Here is a method known as RREF (reduced row echelon form). The idea is elimination.

Start with your system only write it without the variables:

$\displaystyle \begin{bmatrix}-5&3&2&1\\1&1&1&7\\2&-1&1&7\end{bmatrix}$

The idea is to get it into the form $\displaystyle \begin{bmatrix}1&0&0&a\\0&1&0&b\\0&0&1&c\end{bmatrix}$

Where a, b, and c are the solutions to your system>

Now, let's multiply row 2 by -2 and add it to row 3, then we get:

$\displaystyle \begin{bmatrix}-5&3&2&1\\1&1&1&7\\0&-3&-1&-7\end{bmatrix}$

Now, multiply row 1 by 1/5 and add to row 2, then we get:

$\displaystyle \begin{bmatrix}-5&3&2&1\\0&8/5&7/5&36/5\\0&-3&-1&-7\end{bmatrix}$

Now, multiply row 2 by 5/8, then we get:

$\displaystyle \begin{bmatrix}-5&3&2&1\\0&1&7/8&9/2\\0&-3&-1&-7\end{bmatrix}$

Now, multiply row 2 by -3 and add to row 3, then we get :

$\displaystyle \begin{bmatrix}-5&3&2&1\\0&1&7/8&9/2\\0&0&13/8&13/2\end{bmatrix}$

Now, multiply row 3 by 8/13:

$\displaystyle \begin{bmatrix}-5&3&2&1\\0&1&7/8&9/2\\0&0&1&4\end{bmatrix}$....See there?. we have z=4 in the last row.

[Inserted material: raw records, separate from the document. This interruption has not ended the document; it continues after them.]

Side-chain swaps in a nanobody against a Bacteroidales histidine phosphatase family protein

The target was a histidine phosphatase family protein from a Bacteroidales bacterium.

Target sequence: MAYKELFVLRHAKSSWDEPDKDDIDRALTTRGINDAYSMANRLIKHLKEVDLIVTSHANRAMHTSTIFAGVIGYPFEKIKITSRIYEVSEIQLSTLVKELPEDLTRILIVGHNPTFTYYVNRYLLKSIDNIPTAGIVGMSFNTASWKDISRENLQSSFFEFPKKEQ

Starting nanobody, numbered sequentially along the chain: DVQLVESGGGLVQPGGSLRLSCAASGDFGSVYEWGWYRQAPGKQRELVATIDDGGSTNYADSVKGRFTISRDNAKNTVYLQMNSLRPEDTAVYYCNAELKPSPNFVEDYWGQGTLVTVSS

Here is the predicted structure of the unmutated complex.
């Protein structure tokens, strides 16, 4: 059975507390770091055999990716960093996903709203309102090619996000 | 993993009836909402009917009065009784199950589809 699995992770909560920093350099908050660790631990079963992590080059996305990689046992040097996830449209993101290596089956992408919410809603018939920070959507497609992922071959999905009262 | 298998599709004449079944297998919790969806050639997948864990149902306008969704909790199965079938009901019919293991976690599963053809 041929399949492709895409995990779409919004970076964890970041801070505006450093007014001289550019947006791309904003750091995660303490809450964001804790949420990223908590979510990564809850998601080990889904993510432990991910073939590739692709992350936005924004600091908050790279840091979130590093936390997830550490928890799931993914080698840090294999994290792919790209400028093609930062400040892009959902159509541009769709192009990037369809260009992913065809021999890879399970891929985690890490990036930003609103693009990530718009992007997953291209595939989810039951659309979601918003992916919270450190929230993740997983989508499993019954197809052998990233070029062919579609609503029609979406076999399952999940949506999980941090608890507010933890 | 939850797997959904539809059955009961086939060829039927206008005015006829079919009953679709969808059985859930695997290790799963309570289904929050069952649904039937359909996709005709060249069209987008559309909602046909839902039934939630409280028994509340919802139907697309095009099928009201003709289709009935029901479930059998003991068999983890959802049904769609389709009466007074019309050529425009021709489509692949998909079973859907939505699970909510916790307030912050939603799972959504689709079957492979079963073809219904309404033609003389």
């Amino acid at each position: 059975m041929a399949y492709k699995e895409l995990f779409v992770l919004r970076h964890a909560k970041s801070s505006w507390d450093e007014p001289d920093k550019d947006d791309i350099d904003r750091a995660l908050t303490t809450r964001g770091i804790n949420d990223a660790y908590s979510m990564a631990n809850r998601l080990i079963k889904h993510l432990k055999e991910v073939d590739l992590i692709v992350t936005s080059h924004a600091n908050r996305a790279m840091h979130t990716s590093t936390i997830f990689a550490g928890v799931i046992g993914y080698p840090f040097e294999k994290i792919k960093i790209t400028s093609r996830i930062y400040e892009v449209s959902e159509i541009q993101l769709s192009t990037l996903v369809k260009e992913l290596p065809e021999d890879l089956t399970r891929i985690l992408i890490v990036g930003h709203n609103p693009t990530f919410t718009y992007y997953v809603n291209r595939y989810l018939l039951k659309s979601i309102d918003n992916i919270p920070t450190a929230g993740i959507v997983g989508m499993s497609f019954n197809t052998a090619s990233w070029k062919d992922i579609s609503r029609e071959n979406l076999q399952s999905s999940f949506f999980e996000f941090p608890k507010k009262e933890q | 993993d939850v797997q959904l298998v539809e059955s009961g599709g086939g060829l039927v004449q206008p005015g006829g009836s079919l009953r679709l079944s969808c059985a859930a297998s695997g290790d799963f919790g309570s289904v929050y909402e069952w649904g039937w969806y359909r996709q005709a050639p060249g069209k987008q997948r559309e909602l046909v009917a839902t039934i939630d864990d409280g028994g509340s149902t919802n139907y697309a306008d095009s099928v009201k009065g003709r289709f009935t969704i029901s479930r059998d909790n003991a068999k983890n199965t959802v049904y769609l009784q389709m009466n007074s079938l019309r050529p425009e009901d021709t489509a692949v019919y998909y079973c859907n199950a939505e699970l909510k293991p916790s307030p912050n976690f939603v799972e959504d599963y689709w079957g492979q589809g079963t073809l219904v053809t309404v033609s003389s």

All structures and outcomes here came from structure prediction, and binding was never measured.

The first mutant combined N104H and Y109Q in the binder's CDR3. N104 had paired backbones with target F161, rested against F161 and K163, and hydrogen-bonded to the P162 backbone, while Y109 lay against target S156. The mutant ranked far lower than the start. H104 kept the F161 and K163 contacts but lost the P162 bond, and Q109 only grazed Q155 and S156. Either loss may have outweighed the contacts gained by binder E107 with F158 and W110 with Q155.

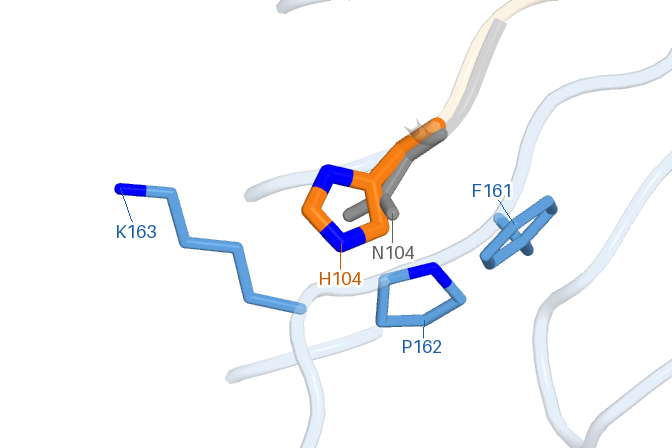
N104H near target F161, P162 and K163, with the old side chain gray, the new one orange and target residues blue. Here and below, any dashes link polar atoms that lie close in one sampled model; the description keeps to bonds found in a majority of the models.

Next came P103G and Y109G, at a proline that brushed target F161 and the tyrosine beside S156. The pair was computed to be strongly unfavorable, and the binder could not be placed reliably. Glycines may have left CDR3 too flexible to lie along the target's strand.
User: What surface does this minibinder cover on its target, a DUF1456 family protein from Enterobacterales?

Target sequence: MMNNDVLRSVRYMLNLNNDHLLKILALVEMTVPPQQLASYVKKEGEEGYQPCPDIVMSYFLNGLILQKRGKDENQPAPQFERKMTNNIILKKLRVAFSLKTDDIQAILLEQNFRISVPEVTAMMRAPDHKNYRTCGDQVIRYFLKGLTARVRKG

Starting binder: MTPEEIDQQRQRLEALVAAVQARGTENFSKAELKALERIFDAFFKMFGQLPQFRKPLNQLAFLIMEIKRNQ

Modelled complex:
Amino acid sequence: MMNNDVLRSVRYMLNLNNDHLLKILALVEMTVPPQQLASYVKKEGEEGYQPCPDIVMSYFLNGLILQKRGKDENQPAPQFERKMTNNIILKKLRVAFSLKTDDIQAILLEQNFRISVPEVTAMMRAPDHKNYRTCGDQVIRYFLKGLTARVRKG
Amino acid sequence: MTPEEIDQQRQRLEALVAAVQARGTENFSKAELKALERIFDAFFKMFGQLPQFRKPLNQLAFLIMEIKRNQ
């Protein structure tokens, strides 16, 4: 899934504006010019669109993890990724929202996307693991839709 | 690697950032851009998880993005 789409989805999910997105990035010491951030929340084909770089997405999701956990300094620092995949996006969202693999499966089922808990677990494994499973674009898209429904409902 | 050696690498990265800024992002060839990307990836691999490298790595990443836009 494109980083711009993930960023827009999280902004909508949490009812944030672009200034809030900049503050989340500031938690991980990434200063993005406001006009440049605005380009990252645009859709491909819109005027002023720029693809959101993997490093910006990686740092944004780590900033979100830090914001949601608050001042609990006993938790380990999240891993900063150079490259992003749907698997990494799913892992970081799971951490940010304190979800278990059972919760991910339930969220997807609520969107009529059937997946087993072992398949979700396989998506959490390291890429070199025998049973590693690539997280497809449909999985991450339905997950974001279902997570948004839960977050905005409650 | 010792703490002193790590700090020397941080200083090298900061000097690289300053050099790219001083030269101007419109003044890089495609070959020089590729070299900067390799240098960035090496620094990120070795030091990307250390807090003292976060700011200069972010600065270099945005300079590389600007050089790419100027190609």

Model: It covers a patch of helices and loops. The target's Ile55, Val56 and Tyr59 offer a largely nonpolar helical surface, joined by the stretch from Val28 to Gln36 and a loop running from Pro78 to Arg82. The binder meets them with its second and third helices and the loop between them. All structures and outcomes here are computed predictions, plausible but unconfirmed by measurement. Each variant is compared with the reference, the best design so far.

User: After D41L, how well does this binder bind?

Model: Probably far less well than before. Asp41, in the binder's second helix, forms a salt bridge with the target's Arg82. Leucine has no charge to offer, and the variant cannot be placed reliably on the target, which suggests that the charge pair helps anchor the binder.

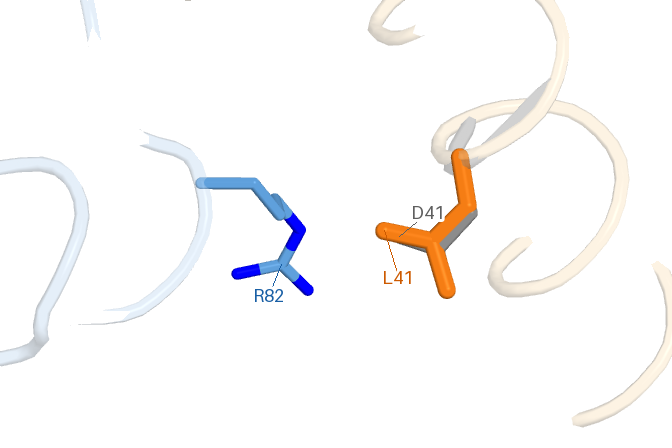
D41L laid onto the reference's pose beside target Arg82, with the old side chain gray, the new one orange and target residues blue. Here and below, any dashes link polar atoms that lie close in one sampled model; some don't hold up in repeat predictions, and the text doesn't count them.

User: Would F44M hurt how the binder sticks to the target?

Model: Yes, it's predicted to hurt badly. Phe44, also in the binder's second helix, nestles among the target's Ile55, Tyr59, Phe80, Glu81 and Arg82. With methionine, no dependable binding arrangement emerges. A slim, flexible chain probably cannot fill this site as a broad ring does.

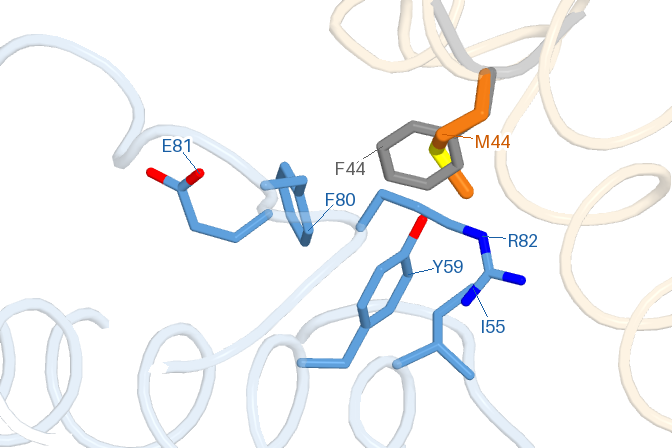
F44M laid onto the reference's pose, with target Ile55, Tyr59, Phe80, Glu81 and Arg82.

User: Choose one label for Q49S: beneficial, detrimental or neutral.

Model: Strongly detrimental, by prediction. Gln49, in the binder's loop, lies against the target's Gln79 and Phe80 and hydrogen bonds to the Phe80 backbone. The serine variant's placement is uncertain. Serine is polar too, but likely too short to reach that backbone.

Now, multiply row 3 by -7/8 and add to row 2, then we get:

$\displaystyle \begin{bmatrix}-5&3&2&1\\0&1&0&1\\0&0&1&4\end{bmatrix}$

Multiply row 2 by -3 and add to row 1, then we get:

$\displaystyle \begin{bmatrix}-5&0&2&-2\\0&1&0&1\\0&0&1&4\end{bmatrix}$

Multiply row 1 by -1/5, then we get:

$\displaystyle \begin{bmatrix}1&0&-2/5&2/5\\0&1&0&1\\0&0&1&4\end{bmatrix}$

Now, the last one finally. multiply row 3 by 2/5 and add to row 1, then we get:

$\displaystyle \begin{bmatrix}1&0&0&2\\0&1&0&1\\0&0&1&4\end{bmatrix}$

So, the solutions are $\displaystyle \fbox{x=2, \;\ y=1, \;\ z=4}$

There is no set way to do this. It is just a matter of whittling away at it and trying not to replace something you already done.

I know it seems tedious and long. That's because it is.

This method takes practice , like everything else.